• **Recorded data**:
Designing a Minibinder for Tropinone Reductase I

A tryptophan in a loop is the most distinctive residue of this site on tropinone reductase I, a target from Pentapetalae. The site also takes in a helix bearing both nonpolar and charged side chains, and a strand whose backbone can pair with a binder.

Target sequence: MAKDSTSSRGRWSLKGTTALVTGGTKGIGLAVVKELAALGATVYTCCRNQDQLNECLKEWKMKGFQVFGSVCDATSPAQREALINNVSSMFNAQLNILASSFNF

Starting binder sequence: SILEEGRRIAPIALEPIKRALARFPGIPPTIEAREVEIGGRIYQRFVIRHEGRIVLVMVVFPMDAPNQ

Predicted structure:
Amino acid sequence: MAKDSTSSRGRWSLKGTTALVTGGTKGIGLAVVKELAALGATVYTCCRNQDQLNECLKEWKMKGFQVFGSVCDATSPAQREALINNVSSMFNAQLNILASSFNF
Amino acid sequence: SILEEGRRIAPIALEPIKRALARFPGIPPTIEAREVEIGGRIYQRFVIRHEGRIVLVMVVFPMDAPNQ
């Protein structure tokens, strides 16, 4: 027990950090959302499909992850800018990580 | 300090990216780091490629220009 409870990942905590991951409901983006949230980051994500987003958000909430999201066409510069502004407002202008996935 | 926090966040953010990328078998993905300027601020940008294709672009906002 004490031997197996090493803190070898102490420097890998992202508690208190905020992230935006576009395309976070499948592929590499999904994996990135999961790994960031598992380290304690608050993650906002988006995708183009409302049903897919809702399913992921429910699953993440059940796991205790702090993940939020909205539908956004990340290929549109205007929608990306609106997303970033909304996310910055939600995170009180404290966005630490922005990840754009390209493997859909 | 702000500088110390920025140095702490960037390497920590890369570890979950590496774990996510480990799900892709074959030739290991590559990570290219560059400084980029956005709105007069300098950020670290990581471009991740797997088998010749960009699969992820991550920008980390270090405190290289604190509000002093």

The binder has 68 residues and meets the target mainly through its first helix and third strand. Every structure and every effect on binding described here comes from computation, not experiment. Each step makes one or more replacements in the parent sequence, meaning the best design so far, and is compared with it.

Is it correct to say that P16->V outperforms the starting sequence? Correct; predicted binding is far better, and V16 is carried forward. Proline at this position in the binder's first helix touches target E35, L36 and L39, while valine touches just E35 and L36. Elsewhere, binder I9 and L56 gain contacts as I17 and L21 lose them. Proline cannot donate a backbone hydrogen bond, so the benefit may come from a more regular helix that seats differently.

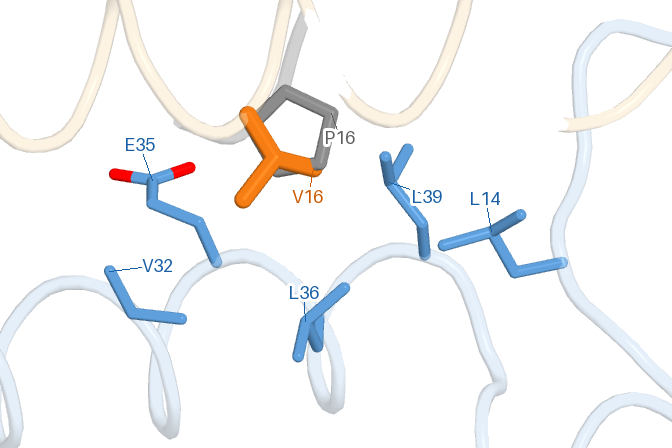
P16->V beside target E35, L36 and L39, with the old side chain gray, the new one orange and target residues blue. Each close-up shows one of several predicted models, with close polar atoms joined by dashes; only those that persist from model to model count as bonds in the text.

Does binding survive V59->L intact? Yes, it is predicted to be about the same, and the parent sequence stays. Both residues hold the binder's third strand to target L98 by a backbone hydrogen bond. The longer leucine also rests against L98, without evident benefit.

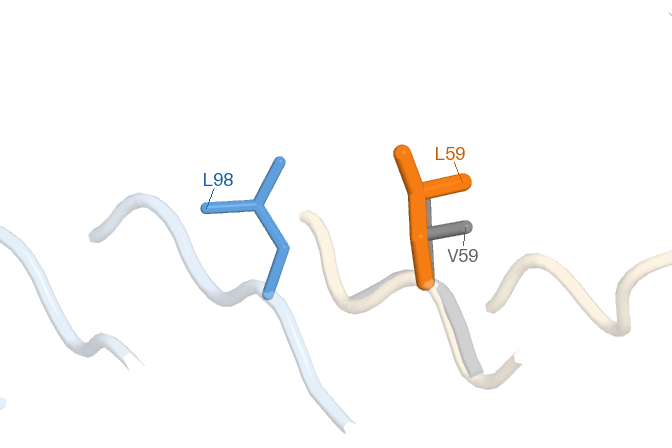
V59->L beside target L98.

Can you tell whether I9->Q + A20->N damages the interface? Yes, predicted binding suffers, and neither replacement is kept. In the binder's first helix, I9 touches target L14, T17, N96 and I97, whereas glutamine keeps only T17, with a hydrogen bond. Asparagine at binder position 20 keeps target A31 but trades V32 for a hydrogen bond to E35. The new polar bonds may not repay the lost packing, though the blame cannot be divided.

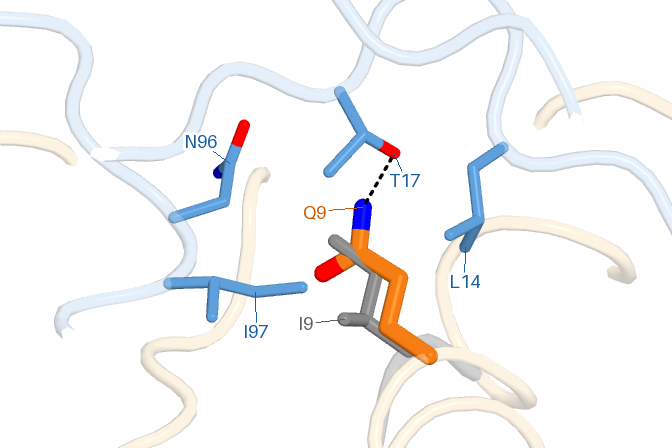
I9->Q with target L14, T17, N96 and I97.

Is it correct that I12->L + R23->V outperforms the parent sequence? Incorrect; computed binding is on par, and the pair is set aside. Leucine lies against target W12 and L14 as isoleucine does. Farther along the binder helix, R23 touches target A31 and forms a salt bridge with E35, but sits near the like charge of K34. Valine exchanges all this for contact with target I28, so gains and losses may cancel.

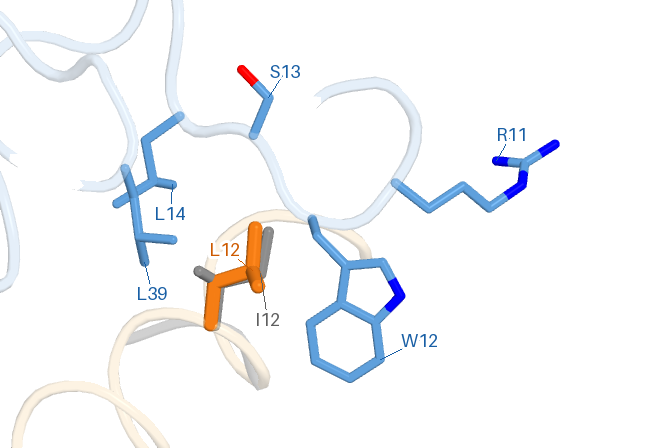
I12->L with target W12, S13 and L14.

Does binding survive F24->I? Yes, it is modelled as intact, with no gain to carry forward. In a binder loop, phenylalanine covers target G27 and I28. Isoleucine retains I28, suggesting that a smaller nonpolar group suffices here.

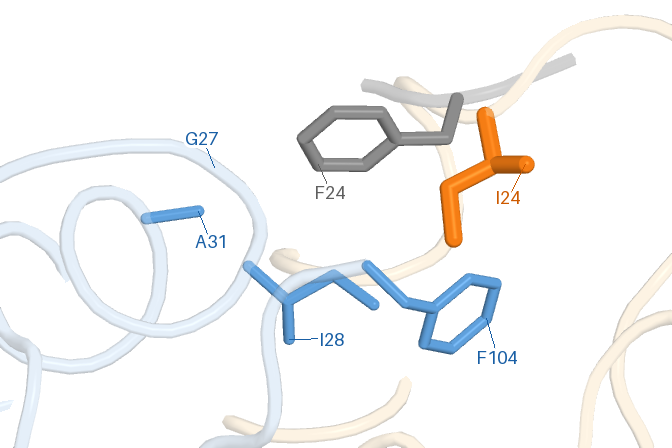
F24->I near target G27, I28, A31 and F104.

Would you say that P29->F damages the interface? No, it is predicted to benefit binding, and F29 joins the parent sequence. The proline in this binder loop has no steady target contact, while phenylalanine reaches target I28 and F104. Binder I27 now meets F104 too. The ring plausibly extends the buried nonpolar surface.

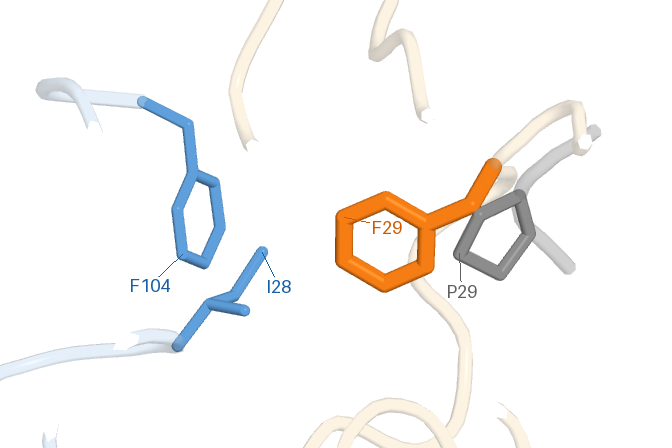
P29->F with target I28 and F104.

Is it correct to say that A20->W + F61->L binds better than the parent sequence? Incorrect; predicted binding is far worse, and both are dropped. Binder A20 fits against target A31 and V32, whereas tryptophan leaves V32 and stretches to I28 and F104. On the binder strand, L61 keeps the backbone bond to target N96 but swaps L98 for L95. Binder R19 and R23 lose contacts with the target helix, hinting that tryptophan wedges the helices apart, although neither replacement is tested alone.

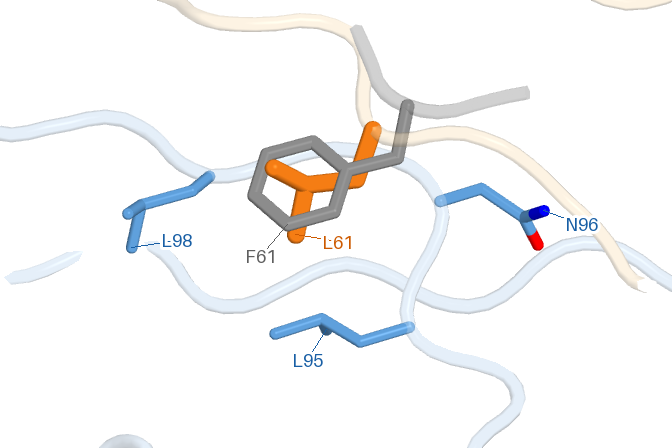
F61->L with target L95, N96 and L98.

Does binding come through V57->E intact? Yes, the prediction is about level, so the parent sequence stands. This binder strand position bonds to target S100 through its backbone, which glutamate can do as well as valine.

• **Exercise instructions**:
Your answer must be a verbatim copy of the entries above, with no images included.

• **Finished exercise**:
Designing a Minibinder for Tropinone Reductase I

A tryptophan in a loop is the most distinctive residue of this site on tropinone reductase I, a target from Pentapetalae. The site also takes in a helix bearing both nonpolar and charged side chains, and a strand whose backbone can pair with a binder.

Target sequence: MAKDSTSSRGRWSLKGTTALVTGGTKGIGLAVVKELAALGATVYTCCRNQDQLNECLKEWKMKGFQVFGSVCDATSPAQREALINNVSSMFNAQLNILASSFNF

Starting binder sequence: SILEEGRRIAPIALEPIKRALARFPGIPPTIEAREVEIGGRIYQRFVIRHEGRIVLVMVVFPMDAPNQ

Predicted structure:
Amino acid sequence: MAKDSTSSRGRWSLKGTTALVTGGTKGIGLAVVKELAALGATVYTCCRNQDQLNECLKEWKMKGFQVFGSVCDATSPAQREALINNVSSMFNAQLNILASSFNF
Amino acid sequence: SILEEGRRIAPIALEPIKRALARFPGIPPTIEAREVEIGGRIYQRFVIRHEGRIVLVMVVFPMDAPNQ
């Protein structure tokens, strides 16, 4: 027990950090959302499909992850800018990580 | 300090990216780091490629220009 409870990942905590991951409901983006949230980051994500987003958000909430999201066409510069502004407002202008996935 | 926090966040953010990328078998993905300027601020940008294709672009906002 004490031997197996090493803190070898102490420097890998992202508690208190905020992230935006576009395309976070499948592929590499999904994996990135999961790994960031598992380290304690608050993650906002988006995708183009409302049903897919809702399913992921429910699953993440059940796991205790702090993940939020909205539908956004990340290929549109205007929608990306609106997303970033909304996310910055939600995170009180404290966005630490922005990840754009390209493997859909 | 702000500088110390920025140095702490960037390497920590890369570890979950590496774990996510480990799900892709074959030739290991590559990570290219560059400084980029956005709105007069300098950020670290990581471009991740797997088998010749960009699969992820991550920008980390270090405190290289604190509000002093």

The binder has 68 residues and meets the target mainly through its first helix and third strand. Every structure and every effect on binding described here comes from computation, not experiment. Each step makes one or more replacements in the parent sequence, meaning the best design so far, and is compared with it.

Is it correct to say that P16->V outperforms the starting sequence? Correct; predicted binding is far better, and V16 is carried forward. Proline at this position in the binder's first helix touches target E35, L36 and L39, while valine touches just E35 and L36. Elsewhere, binder I9 and L56 gain contacts as I17 and L21 lose them. Proline cannot donate a backbone hydrogen bond, so the benefit may come from a more regular helix that seats differently.

P16->V beside target E35, L36 and L39, with the old side chain gray, the new one orange and target residues blue. Each close-up shows one of several predicted models, with close polar atoms joined by dashes; only those that persist from model to model count as bonds in the text.

Does binding survive V59->L intact? Yes, it is predicted to be about the same, and the parent sequence stays. Both residues hold the binder's third strand to target L98 by a backbone hydrogen bond. The longer leucine also rests against L98, without evident benefit.

V59->L beside target L98.

Can you tell whether I9->Q + A20->N damages the interface? Yes, predicted binding suffers, and neither replacement is kept. In the binder's first helix, I9 touches target L14, T17, N96 and I97, whereas glutamine keeps only T17, with a hydrogen bond. Asparagine at binder position 20 keeps target A31 but trades V32 for a hydrogen bond to E35. The new polar bonds may not repay the lost packing, though the blame cannot be divided.

I9->Q with target L14, T17, N96 and I97.

Is it correct that I12->L + R23->V outperforms the parent sequence? Incorrect; computed binding is on par, and the pair is set aside. Leucine lies against target W12 and L14 as isoleucine does. Farther along the binder helix, R23 touches target A31 and forms a salt bridge with E35, but sits near the like charge of K34. Valine exchanges all this for contact with target I28, so gains and losses may cancel.

I12->L with target W12, S13 and L14.

Does binding survive F24->I? Yes, it is modelled as intact, with no gain to carry forward. In a binder loop, phenylalanine covers target G27 and I28. Isoleucine retains I28, suggesting that a smaller nonpolar group suffices here.

F24->I near target G27, I28, A31 and F104.

Would you say that P29->F damages the interface? No, it is predicted to benefit binding, and F29 joins the parent sequence. The proline in this binder loop has no steady target contact, while phenylalanine reaches target I28 and F104. Binder I27 now meets F104 too. The ring plausibly extends the buried nonpolar surface.

P29->F with target I28 and F104.

Is it correct to say that A20->W + F61->L binds better than the parent sequence? Incorrect; predicted binding is far worse, and both are dropped. Binder A20 fits against target A31 and V32, whereas tryptophan leaves V32 and stretches to I28 and F104. On the binder strand, L61 keeps the backbone bond to target N96 but swaps L98 for L95. Binder R19 and R23 lose contacts with the target helix, hinting that tryptophan wedges the helices apart, although neither replacement is tested alone.

F61->L with target L95, N96 and L98.

Does binding come through V57->E intact? Yes, the prediction is about level, so the parent sequence stands. This binder strand position bonds to target S100 through its backbone, which glutamate can do as well as valine.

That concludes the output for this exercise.